Van Gucht, bunun kesin bilgi olmadığının altını çiziyor. Ancak Belçikalı uzmana göre, Şubat ayı sonundaki Karnaval kutlamalarının yapıldığı, Katolik nüfusun yoğun olduğu Kuzey Brabant ve Limburg eyaletlerinde ciddi biçimde salgın yaşanırken, bundan uzak kalan kuzey kesimlerin, daha sonra alınan önlemlerle korunmuş olması, akla yatkın bir seçenek.

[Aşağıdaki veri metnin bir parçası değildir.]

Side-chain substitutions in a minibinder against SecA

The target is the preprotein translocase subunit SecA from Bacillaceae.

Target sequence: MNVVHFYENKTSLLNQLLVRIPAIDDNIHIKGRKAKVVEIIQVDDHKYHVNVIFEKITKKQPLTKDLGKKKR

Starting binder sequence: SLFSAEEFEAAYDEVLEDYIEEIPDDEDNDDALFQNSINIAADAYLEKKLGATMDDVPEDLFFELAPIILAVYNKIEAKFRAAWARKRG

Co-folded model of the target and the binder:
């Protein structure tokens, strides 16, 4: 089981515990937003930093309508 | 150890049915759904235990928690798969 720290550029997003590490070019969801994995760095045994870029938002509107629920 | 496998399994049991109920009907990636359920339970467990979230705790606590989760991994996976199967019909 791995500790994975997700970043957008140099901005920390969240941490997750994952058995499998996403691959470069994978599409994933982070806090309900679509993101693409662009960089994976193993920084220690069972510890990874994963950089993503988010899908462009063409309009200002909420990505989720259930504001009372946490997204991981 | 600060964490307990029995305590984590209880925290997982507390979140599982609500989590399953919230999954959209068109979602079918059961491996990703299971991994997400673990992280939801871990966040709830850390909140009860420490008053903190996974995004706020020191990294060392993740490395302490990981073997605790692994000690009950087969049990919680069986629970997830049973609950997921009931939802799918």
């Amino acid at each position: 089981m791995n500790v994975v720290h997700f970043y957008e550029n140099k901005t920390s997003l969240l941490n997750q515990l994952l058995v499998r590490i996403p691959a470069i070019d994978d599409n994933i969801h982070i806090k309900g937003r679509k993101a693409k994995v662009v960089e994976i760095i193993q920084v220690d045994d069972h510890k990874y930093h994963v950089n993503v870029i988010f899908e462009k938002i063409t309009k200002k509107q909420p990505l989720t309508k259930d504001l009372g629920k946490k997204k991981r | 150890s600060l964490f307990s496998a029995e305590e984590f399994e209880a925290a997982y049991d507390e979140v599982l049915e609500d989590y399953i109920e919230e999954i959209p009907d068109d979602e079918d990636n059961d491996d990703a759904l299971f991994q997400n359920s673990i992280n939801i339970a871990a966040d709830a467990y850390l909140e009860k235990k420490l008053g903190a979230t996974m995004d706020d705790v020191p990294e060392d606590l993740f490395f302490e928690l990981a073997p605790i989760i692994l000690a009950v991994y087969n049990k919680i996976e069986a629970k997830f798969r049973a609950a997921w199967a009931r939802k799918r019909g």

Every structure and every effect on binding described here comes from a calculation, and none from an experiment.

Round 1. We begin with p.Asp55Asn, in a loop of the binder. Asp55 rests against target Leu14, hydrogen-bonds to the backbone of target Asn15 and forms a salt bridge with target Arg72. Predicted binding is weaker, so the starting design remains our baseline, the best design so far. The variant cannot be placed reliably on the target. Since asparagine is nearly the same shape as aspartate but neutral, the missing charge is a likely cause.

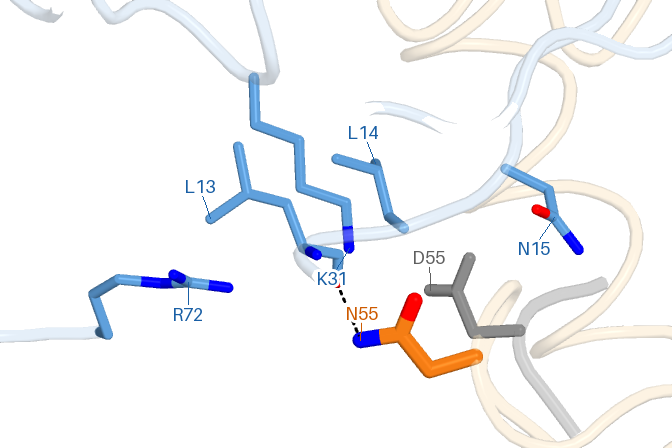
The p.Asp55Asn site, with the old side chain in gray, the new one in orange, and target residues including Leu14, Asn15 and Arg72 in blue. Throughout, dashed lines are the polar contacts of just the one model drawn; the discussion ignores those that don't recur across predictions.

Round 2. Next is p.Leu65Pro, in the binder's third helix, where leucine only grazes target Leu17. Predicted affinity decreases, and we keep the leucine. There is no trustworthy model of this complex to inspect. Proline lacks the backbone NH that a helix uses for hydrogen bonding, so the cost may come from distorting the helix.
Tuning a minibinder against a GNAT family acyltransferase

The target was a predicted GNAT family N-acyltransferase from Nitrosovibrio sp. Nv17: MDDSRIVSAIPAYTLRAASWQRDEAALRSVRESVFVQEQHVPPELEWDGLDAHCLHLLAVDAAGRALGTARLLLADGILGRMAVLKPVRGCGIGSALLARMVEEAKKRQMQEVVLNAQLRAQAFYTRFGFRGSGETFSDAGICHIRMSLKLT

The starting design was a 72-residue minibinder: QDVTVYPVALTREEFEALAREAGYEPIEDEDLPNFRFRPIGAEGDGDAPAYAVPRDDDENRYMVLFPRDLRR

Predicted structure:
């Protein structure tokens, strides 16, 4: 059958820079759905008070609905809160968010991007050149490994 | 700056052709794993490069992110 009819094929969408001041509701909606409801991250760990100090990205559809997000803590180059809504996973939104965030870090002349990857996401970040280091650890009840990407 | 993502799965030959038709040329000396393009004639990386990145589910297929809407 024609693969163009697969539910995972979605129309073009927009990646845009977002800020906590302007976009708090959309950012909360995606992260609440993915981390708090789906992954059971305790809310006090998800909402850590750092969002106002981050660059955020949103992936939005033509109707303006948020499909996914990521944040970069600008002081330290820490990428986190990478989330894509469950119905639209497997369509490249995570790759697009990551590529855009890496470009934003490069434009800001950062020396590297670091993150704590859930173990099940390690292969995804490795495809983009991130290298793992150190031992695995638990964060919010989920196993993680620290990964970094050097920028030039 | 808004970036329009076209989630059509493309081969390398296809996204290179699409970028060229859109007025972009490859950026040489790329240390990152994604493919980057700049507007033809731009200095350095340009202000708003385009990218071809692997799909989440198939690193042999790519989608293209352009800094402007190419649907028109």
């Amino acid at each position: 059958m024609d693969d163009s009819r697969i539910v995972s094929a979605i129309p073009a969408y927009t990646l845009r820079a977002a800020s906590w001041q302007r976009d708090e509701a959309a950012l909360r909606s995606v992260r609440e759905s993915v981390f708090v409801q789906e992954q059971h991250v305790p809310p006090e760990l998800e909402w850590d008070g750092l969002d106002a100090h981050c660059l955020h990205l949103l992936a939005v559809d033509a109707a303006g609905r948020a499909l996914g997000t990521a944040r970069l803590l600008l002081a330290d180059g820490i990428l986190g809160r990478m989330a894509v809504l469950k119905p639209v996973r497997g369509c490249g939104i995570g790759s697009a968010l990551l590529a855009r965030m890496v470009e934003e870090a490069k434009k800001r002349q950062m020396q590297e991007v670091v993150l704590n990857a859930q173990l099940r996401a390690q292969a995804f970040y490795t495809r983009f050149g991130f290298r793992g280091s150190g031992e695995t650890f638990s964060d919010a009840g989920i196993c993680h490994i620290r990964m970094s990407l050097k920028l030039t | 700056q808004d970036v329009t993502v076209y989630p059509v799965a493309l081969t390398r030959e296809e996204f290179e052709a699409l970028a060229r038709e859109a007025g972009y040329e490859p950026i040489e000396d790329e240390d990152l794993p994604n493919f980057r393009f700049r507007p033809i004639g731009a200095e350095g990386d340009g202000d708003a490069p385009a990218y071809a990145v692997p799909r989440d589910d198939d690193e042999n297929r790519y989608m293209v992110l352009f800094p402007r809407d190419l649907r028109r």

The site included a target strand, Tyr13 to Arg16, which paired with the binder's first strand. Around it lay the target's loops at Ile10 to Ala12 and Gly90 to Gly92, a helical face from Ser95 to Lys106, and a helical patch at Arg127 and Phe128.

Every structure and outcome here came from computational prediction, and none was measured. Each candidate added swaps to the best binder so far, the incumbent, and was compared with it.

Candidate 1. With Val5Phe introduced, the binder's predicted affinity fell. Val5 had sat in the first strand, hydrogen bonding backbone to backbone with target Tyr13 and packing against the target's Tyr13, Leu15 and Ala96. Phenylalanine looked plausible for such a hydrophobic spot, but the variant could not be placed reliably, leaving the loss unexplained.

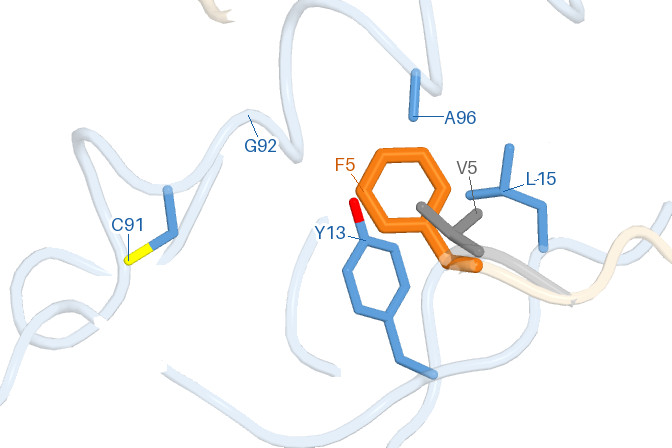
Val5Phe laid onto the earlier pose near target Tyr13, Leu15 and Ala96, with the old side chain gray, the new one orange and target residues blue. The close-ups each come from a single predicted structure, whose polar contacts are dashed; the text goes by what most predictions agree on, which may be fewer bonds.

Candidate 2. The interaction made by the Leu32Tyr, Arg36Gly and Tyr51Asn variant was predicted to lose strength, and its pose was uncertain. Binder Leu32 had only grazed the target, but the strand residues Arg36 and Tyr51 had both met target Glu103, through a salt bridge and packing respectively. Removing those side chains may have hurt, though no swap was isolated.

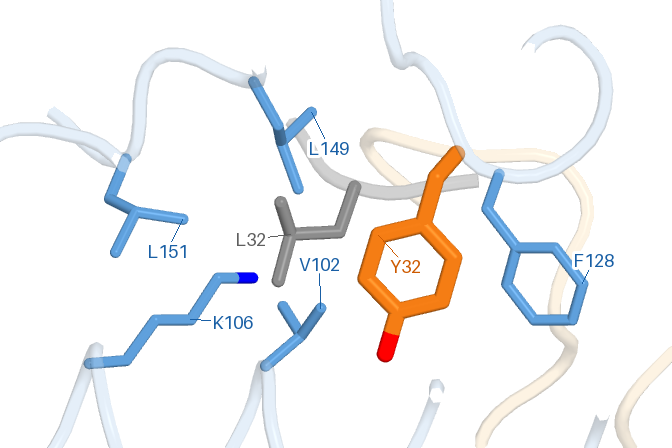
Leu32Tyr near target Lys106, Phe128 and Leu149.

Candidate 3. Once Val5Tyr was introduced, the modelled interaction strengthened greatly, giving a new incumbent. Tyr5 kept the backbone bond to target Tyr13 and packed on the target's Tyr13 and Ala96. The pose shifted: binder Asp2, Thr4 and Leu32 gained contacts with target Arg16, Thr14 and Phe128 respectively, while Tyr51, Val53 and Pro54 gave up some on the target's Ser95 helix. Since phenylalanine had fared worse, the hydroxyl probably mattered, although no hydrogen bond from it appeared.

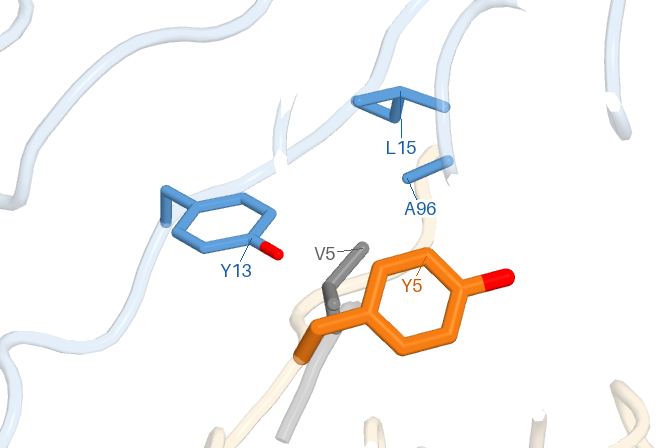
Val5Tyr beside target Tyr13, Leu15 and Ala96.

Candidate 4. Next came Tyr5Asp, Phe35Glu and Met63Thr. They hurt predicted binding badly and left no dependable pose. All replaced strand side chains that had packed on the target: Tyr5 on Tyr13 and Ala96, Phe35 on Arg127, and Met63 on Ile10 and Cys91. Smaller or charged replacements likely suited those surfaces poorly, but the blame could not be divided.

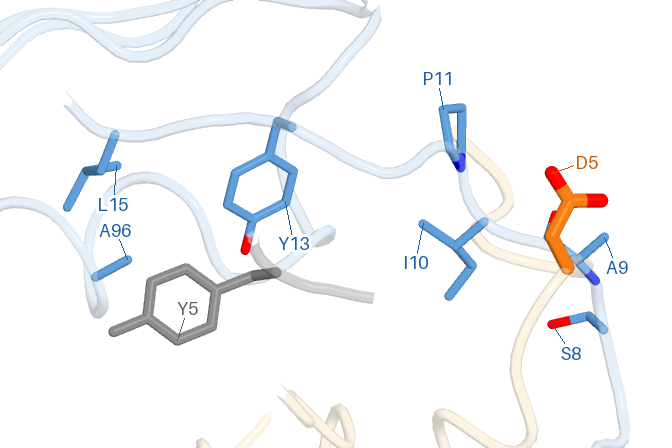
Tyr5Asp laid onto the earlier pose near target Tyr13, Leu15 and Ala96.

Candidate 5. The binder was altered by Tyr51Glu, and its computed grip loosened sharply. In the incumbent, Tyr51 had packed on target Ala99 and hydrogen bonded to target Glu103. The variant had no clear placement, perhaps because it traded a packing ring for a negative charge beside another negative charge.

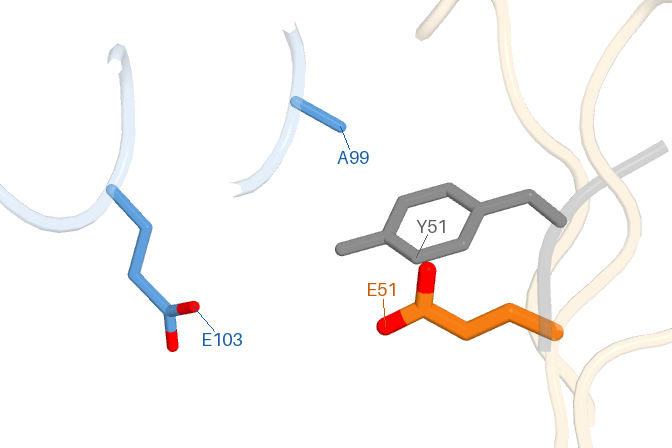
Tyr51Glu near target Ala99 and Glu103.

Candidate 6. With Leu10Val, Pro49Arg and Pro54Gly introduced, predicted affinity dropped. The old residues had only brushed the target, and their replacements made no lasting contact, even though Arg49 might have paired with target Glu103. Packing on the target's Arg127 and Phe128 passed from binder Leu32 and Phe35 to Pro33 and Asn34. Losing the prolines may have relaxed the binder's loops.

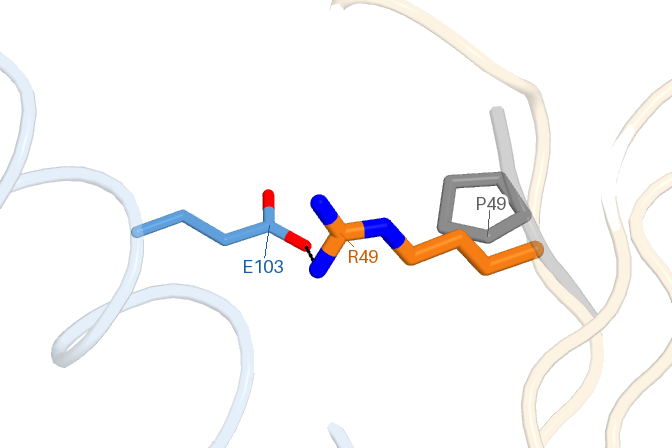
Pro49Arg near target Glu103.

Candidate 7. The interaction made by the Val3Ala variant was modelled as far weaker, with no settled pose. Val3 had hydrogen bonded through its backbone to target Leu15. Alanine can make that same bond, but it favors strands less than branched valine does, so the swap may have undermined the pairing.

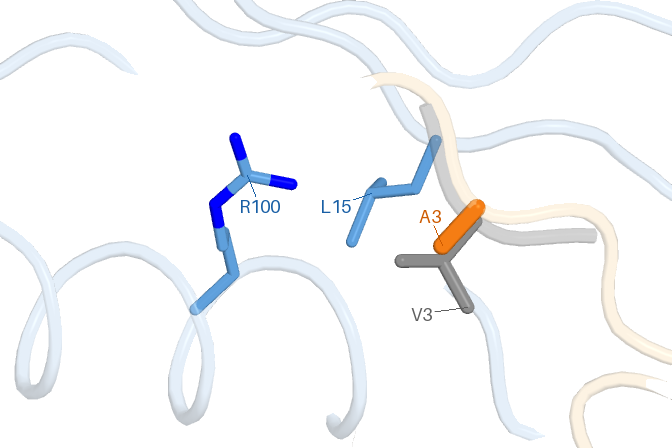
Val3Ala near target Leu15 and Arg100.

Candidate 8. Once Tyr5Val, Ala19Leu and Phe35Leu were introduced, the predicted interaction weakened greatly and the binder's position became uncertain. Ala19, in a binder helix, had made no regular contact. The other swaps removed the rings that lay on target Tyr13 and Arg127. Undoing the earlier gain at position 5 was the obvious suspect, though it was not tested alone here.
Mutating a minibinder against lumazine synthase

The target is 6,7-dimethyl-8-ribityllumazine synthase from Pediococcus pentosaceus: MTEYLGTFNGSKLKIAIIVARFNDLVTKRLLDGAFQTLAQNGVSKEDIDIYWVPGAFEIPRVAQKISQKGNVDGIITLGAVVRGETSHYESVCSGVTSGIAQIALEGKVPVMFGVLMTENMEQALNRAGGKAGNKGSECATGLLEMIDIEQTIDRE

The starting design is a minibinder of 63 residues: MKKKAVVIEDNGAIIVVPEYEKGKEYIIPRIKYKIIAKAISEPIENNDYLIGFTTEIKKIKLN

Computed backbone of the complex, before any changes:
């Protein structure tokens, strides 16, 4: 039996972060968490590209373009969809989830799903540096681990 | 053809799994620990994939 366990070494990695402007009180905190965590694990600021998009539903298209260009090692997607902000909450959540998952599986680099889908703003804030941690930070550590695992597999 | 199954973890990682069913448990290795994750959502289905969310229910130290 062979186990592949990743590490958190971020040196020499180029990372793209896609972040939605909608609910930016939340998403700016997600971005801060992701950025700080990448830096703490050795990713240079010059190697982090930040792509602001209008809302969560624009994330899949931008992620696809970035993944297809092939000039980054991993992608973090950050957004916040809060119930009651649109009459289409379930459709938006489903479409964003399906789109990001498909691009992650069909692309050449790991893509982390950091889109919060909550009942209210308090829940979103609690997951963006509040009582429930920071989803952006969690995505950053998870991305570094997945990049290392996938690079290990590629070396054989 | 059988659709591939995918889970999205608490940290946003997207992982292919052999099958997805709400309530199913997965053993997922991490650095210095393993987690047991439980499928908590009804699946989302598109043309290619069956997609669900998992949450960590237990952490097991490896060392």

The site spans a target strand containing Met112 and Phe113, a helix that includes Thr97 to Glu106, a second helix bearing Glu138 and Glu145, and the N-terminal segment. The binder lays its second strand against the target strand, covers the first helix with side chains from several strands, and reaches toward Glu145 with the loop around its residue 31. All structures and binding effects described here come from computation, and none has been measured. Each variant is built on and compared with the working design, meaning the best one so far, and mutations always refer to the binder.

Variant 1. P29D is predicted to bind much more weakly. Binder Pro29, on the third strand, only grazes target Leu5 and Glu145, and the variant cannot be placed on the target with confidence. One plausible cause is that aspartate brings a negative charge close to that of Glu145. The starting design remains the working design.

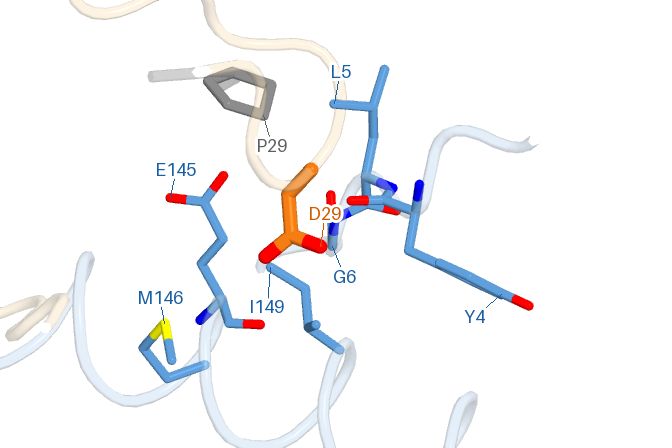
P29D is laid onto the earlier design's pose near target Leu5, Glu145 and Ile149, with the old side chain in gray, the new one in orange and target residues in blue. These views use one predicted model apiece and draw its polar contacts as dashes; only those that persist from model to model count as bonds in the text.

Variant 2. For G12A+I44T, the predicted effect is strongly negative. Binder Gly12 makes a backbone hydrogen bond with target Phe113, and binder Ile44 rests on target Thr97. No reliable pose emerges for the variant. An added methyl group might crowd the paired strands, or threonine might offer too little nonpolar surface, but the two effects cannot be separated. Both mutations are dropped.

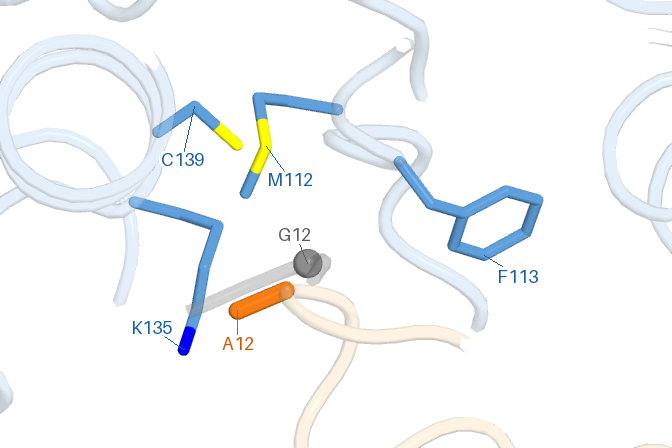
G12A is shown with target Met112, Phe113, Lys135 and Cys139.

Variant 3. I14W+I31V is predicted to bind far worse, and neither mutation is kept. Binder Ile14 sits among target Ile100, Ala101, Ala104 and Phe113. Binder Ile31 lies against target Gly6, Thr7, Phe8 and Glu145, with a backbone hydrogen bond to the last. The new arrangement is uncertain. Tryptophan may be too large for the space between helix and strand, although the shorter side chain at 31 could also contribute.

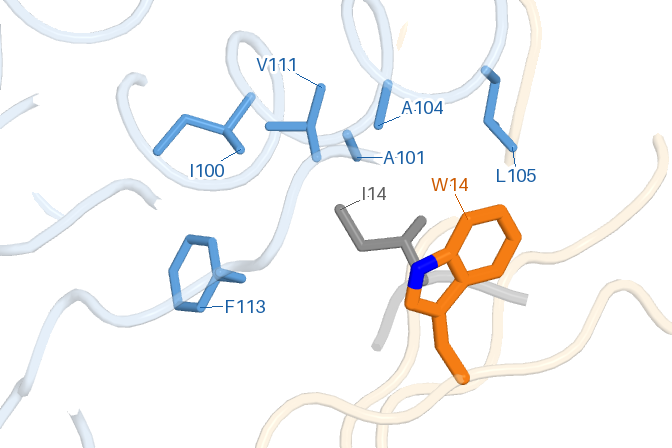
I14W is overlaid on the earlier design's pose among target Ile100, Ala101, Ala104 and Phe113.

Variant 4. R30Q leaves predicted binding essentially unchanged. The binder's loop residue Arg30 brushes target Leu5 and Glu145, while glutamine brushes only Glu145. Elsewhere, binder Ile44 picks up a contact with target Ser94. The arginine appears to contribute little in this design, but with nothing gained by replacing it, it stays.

Van Gucht'e göre, Belçika'da virüsün farklı bölgelerde ortaya çıkması, yayılmayı da arttırdı.
Hollanda'daki Erasmus Üniversitesi'nden enfeksiyon hastalıkları uzmanı Prof. Dr. Eric van Gorp ise Belçika'nın uyguladığı kapsamlı sokağa çıkma yasağı ile Hollanda tarafından uygulanan "akıllı yasak" arasında bir fark olmadığını savunuyor.
'Asıl önemli olan sosyal mesafe ve hijyen'
Van Gorp'a göre, virüse karşı asıl önemli olan tedbir, 1,5 metrelik sosyal mesafeyi korumak ve hijyen kurallarına uymak.
Hollandalı profesör salgınla mücadelede, ülkenin kültürüne uygun bir politika seçmesinin önemine işaret ederek "İnsanlar sadece neden yapmaları gerektiğini anladıklarında önlemlere bağlı kalırlar" diyor.
Hollandalı yetkililer de, halkın özellikle hijyen ve sosyal mesafe kurallarına sıkı sıkıya bağlı kalmasının, salgınla mücadeleye ciddi katkı sağladığı görüşünde.
Belçikalı yetkili Van Gucht ise, rakamların, ülkesinin bilimsel tavsiyeler sonucu aldığı önlemlerin işe yaradığını gösterdiğini savunuyor. Bu nedenle, sıkı önlemlere devam edilmesi gerektiğini söylüyor.
Hollanda Halk Sağlığı ve Çevre Enstitüsü'ne (RIVM) göre, son dönemde yapılan kan bağışları sonucu, toplumun yüzde üçünde koronavirüse karşı bir antikor gelişti.
Bunun birkaç yüz bin kişiye karşılık geldiğini belirten RIVM Başkanı Jaap van Dissel, yaşlılarda antikor gelişiminin daha az olduğuna işaret etti. Van Dissel, araştırmanın halen sürdüğünü bildirdi.